Il contesto politico attuale e le reazioni
Il voto referendario si inserisce in un clima politico teso e segnato da diverse sfide per l’esecutivo di Giorgia Meloni, al governo dal 22 ottobre 2022. La premier, prima donna a guidare l’Italia, ha affrontato numerosi dossier complessi, ma questo risultato evidenzia una battuta d’arresto significativa per la sua maggioranza parlamentare.
Nel dibattito pubblico, la sconfitta del Sì è stata letta non solo come un rigetto alle proposte di modifica, ma anche come una critica al modo di governare dell’attuale esecutivo, ritenuto da Renzi “arrogante” e poco attento alle esigenze reali della popolazione.

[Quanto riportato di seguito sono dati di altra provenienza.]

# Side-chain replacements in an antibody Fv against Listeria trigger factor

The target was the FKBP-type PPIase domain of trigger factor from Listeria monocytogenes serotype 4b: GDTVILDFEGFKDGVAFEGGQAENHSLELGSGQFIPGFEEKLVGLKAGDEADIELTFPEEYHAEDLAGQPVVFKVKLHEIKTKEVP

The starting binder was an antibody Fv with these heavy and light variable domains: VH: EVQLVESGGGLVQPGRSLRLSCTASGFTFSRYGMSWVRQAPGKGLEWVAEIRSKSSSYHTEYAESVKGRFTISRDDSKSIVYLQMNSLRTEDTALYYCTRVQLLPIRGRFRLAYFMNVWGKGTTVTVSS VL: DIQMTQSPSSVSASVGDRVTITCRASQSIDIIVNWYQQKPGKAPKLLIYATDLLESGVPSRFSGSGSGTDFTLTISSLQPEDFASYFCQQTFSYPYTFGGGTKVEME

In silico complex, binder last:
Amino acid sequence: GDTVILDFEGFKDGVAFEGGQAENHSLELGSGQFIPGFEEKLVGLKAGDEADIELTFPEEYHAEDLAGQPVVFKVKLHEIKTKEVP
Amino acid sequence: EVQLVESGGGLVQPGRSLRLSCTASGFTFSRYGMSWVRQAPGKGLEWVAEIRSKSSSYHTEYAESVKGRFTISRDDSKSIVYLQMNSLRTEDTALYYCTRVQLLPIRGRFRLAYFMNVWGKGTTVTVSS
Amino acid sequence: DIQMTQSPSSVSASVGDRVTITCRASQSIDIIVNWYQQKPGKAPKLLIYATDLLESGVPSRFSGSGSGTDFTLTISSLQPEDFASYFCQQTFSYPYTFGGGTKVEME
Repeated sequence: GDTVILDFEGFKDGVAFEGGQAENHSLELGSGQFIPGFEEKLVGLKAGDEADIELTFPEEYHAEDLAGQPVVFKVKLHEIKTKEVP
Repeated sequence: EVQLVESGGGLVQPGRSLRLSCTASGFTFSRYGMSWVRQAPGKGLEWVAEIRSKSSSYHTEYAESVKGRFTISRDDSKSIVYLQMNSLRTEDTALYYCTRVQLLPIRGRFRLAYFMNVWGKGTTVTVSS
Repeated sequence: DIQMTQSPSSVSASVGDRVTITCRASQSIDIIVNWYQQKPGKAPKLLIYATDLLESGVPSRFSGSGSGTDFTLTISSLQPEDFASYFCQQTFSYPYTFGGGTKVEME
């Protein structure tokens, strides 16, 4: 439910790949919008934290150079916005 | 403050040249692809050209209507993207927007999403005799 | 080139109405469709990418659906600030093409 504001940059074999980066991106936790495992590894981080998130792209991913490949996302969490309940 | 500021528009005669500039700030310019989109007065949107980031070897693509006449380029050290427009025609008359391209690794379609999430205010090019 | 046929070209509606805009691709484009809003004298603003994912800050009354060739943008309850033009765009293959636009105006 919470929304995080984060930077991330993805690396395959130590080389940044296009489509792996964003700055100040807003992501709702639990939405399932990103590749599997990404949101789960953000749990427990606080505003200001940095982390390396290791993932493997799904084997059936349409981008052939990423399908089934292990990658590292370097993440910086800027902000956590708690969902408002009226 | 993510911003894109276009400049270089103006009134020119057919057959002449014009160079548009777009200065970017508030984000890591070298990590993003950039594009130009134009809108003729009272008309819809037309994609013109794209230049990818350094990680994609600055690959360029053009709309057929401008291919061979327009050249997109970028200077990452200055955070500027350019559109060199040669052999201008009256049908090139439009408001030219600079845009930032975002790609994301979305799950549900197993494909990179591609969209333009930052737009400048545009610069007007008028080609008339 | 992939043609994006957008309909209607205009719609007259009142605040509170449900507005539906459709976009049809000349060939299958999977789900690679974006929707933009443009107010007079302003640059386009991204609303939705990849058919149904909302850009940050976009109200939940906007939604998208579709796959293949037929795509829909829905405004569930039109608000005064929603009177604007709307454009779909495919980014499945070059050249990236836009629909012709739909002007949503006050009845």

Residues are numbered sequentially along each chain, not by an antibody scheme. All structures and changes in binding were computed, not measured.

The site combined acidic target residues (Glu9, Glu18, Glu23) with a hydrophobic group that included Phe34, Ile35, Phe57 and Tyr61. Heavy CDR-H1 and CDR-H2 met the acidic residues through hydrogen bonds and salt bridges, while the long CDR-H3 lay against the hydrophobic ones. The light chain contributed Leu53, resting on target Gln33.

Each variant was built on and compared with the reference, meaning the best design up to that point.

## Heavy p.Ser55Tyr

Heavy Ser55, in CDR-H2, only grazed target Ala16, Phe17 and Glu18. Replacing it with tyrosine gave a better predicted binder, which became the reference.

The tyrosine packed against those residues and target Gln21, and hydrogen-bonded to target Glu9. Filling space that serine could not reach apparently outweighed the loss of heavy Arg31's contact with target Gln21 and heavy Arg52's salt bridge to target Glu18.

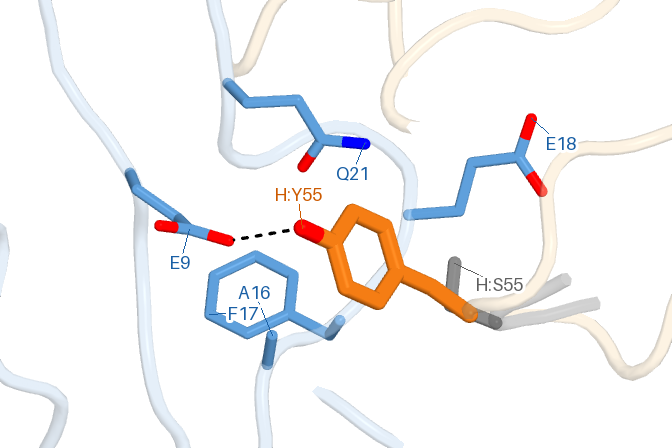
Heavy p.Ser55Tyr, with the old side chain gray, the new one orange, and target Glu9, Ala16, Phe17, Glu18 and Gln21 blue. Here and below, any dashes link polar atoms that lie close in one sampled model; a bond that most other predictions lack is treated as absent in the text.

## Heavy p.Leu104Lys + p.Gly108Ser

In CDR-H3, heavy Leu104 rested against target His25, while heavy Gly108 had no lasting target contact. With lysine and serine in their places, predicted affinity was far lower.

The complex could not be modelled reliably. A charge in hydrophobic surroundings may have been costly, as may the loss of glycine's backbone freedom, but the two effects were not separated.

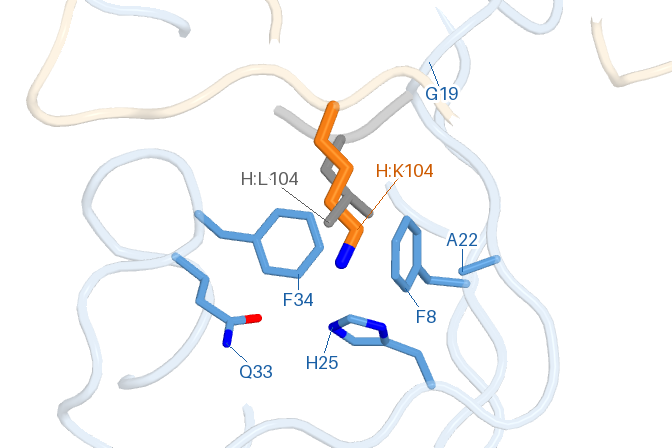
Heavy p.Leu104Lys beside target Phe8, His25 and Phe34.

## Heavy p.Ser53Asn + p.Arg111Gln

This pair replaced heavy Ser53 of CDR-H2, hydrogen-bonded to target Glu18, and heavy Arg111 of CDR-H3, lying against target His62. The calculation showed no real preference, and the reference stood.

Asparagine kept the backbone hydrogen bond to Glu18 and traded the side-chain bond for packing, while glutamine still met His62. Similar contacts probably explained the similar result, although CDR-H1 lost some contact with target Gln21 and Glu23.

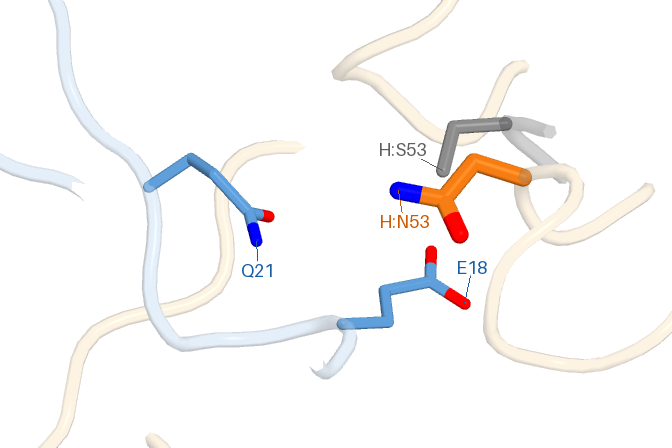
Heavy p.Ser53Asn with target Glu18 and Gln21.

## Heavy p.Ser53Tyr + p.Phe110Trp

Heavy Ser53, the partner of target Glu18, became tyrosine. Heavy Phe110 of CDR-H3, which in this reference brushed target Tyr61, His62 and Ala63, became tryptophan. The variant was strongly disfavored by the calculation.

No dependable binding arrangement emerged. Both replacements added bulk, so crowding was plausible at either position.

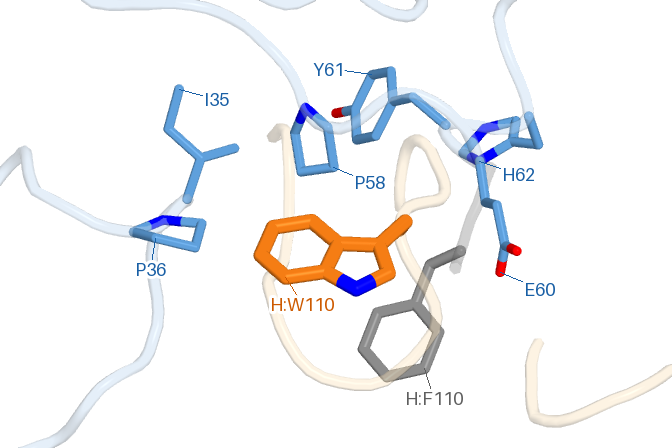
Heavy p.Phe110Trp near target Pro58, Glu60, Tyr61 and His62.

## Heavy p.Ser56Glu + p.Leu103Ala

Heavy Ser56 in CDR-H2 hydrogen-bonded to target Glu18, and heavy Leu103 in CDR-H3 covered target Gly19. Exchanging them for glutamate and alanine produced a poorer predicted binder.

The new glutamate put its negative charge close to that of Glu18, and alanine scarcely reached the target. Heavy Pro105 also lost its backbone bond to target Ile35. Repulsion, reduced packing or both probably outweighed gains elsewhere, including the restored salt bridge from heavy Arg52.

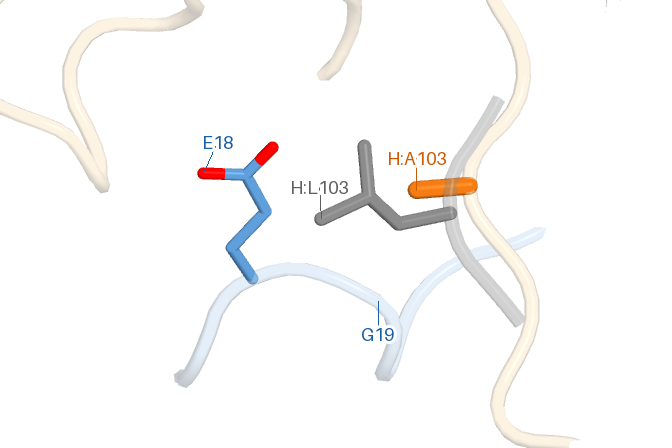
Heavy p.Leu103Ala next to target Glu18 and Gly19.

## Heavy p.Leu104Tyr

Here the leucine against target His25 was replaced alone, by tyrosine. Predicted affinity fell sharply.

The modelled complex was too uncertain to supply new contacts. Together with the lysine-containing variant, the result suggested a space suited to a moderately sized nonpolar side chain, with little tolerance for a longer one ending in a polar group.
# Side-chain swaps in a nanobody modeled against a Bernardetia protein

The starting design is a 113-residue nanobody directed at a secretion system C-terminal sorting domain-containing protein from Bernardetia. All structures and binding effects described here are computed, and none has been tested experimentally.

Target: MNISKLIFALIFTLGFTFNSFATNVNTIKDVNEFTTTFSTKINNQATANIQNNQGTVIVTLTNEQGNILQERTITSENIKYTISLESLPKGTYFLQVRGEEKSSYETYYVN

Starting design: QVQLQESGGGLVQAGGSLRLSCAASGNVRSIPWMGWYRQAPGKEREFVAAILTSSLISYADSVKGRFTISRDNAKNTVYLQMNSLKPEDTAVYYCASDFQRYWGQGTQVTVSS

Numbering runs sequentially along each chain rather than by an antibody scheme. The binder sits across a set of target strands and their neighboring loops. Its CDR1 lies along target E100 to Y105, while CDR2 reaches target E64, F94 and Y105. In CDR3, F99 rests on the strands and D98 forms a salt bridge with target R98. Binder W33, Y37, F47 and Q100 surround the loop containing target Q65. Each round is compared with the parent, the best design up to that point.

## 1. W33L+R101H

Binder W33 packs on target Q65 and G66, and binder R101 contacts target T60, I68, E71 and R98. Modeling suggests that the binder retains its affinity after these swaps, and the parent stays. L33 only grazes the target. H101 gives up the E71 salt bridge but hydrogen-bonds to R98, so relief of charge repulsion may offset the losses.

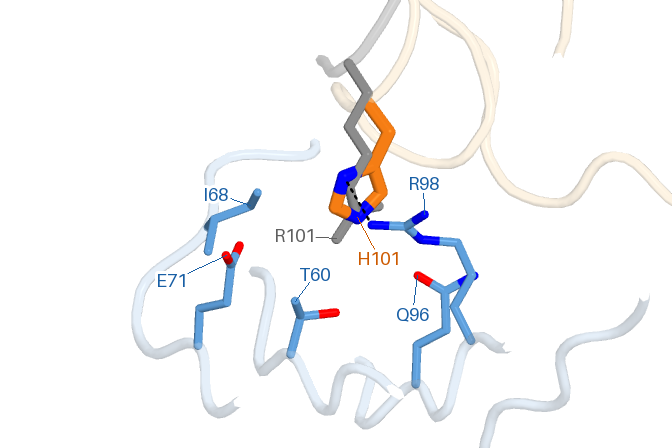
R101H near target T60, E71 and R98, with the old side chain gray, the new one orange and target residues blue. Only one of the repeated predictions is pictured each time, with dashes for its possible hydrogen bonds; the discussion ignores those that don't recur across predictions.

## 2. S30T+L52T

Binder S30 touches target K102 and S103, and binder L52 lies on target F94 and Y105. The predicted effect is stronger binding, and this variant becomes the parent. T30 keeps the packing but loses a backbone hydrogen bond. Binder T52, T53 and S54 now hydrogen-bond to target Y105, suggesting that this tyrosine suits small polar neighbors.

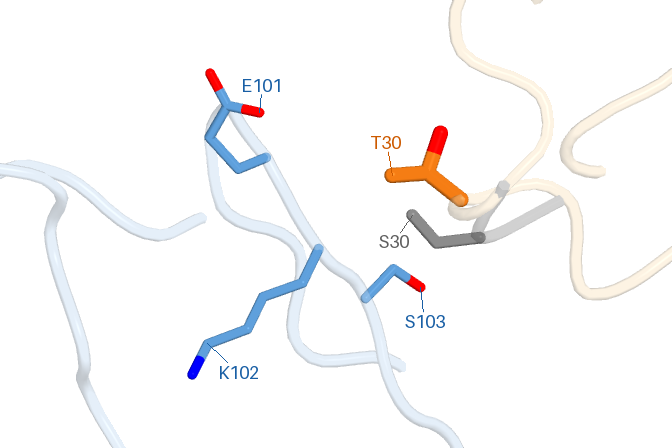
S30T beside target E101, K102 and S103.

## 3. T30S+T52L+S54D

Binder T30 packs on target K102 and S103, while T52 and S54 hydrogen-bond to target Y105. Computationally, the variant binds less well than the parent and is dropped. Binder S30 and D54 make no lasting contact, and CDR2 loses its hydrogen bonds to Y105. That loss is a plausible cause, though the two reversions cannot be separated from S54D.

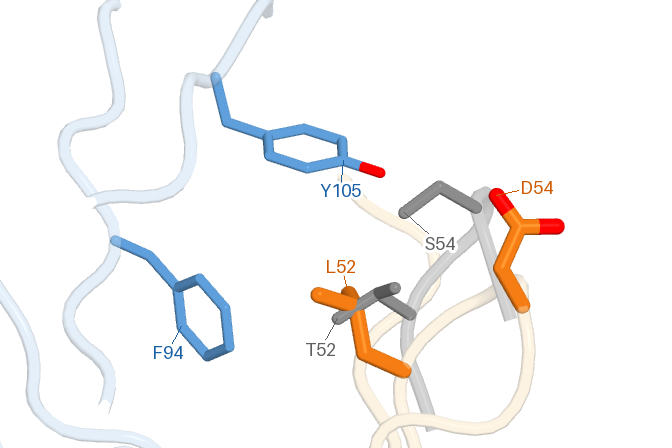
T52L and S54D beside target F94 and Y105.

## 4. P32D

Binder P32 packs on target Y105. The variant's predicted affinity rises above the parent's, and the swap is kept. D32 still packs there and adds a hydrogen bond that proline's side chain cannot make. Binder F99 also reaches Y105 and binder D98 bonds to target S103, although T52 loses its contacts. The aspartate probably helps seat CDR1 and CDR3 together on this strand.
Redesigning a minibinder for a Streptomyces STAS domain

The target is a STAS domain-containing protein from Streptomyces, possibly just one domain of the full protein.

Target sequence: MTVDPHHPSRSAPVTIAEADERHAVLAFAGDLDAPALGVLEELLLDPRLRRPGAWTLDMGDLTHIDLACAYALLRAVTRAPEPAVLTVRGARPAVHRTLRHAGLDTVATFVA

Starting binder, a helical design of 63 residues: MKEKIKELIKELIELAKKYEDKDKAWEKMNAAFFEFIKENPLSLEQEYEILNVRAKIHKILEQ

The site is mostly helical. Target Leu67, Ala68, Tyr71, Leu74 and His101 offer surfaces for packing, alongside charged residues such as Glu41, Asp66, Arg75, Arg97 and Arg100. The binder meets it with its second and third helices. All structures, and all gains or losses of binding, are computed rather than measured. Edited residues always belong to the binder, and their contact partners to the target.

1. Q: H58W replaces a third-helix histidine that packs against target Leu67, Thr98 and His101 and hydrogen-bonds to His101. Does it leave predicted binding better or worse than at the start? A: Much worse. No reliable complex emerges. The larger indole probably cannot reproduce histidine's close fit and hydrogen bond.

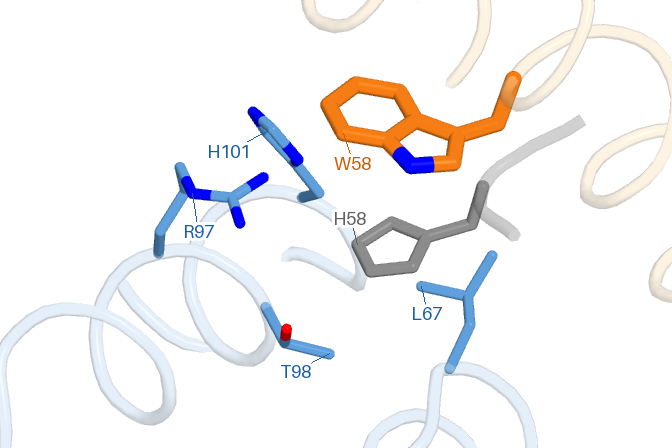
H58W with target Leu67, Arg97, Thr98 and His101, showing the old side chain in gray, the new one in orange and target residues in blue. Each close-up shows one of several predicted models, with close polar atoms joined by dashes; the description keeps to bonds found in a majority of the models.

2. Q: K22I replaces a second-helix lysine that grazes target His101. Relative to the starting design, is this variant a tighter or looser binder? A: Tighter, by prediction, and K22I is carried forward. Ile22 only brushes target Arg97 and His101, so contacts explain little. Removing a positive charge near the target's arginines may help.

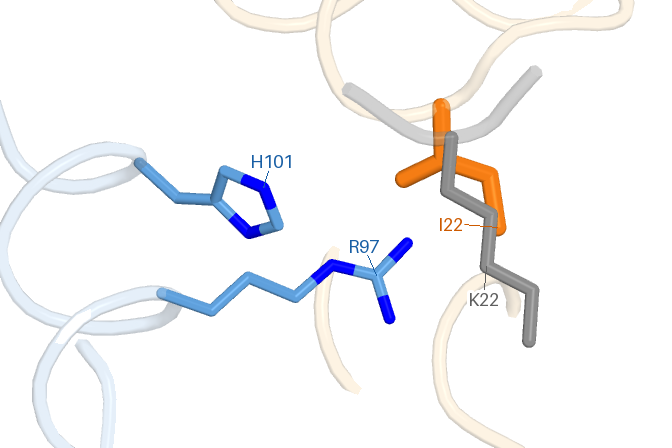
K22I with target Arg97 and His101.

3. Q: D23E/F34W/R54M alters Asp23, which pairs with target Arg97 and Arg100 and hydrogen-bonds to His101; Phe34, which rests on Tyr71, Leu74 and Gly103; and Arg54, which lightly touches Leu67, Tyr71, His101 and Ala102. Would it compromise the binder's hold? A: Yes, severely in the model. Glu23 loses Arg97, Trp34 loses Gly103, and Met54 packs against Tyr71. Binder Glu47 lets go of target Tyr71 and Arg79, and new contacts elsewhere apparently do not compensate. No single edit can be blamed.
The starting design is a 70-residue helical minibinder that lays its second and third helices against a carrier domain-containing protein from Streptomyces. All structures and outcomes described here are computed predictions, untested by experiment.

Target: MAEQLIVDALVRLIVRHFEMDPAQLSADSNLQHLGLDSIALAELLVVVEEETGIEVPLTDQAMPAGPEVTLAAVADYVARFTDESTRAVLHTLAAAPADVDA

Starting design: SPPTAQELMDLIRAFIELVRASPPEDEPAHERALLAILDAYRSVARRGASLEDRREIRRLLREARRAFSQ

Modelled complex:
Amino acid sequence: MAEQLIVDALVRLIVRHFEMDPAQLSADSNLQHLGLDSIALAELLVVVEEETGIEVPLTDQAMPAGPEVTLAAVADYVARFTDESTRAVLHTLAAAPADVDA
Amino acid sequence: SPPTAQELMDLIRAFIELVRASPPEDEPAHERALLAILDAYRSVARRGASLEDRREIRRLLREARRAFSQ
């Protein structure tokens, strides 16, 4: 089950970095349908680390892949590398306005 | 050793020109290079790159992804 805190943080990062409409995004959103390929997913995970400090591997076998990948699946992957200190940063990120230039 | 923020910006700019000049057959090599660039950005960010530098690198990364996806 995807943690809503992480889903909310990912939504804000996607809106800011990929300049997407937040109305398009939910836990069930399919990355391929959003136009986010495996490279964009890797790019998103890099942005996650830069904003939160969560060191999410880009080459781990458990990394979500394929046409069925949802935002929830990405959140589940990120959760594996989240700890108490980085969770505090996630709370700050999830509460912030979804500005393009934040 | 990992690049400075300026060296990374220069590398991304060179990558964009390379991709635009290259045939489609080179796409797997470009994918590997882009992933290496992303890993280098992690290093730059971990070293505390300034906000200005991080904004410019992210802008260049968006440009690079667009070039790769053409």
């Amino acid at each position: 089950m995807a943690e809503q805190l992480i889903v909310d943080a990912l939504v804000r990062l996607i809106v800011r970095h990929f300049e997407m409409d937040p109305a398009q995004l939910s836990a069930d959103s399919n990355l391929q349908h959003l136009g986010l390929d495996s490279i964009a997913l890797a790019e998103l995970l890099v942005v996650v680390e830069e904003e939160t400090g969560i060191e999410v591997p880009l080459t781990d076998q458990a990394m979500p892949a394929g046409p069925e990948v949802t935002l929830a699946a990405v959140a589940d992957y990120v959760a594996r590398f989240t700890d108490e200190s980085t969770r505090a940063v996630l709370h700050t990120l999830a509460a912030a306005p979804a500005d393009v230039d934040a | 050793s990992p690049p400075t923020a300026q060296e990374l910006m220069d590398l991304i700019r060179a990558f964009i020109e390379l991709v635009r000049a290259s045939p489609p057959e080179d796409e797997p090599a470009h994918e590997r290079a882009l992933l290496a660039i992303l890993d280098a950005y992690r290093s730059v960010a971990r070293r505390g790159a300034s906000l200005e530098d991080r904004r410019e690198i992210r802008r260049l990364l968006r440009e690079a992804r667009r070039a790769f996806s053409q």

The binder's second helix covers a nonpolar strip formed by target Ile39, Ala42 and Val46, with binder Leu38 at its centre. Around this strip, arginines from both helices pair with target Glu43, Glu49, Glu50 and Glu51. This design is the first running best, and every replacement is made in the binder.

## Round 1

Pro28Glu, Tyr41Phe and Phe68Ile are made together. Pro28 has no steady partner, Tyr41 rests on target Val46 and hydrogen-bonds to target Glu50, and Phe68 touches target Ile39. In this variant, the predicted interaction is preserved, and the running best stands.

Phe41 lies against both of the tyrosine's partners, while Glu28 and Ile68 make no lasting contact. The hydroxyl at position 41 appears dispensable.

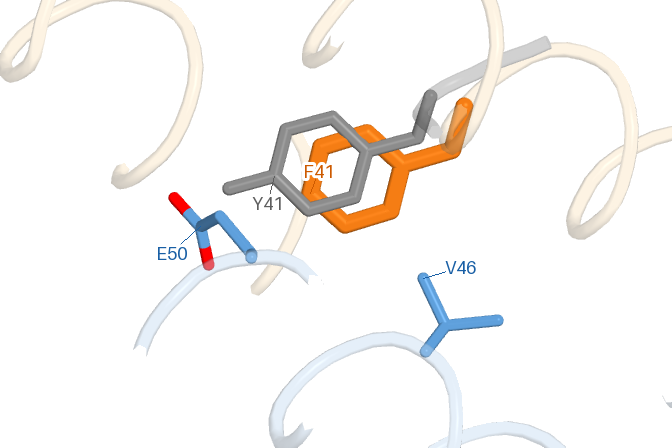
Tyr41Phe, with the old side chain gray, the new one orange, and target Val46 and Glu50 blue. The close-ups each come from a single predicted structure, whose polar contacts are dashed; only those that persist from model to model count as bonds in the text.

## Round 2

Renzi: “Il centrosinistra vada subito alle primarie“
Secondo Renzi, il momento richiede una risposta decisa da parte del centrosinistra: “Spero che il centrosinistra vada rapidamente alle primarie perché è in condizione di vincere le politiche“ ha dichiarato. Questa affermazione arriva in un contesto politico segnato dal calo di consenso per il governo guidato da Giorgia Meloni e dalla necessità di rilanciare l’opposizione in vista delle future consultazioni elettorali.
“Meloni ha perso il tocco magico“
Nel suo intervento, Renzi ha rivolto anche un appello diretto alla presidente del Consiglio in carica: “Meloni farà quello che crede, ma per prendere atto del risultato ci vuole coraggio. Non ascoltare la voce del popolo è da Don Abbondio“. Ha aggiunto inoltre che la partita elettorale segna la fine del cosiddetto “tocco magico” della leader di Fratelli d’Italia, affermando che non può ignorare la perdita di consenso o rischia di diventare una “donna di palazzo”, ancora per poco.
Queste dichiarazioni sottolineano un momento di forte tensione politica e la volontà di Italia Viva di giocare un ruolo attivo nella definizione del futuro quadro politico italiano. Nel frattempo, il Movimento 5 Stelle, guidato da Giuseppe Conte, continua a rappresentare una forza significativa nella politica nazionale, con una base di quasi 89.000 iscritti e un posizionamento trasversale che spazia dal populismo di sinistra all’ambientalismo, partecipando attivamente al dibattito parlamentare e europeo.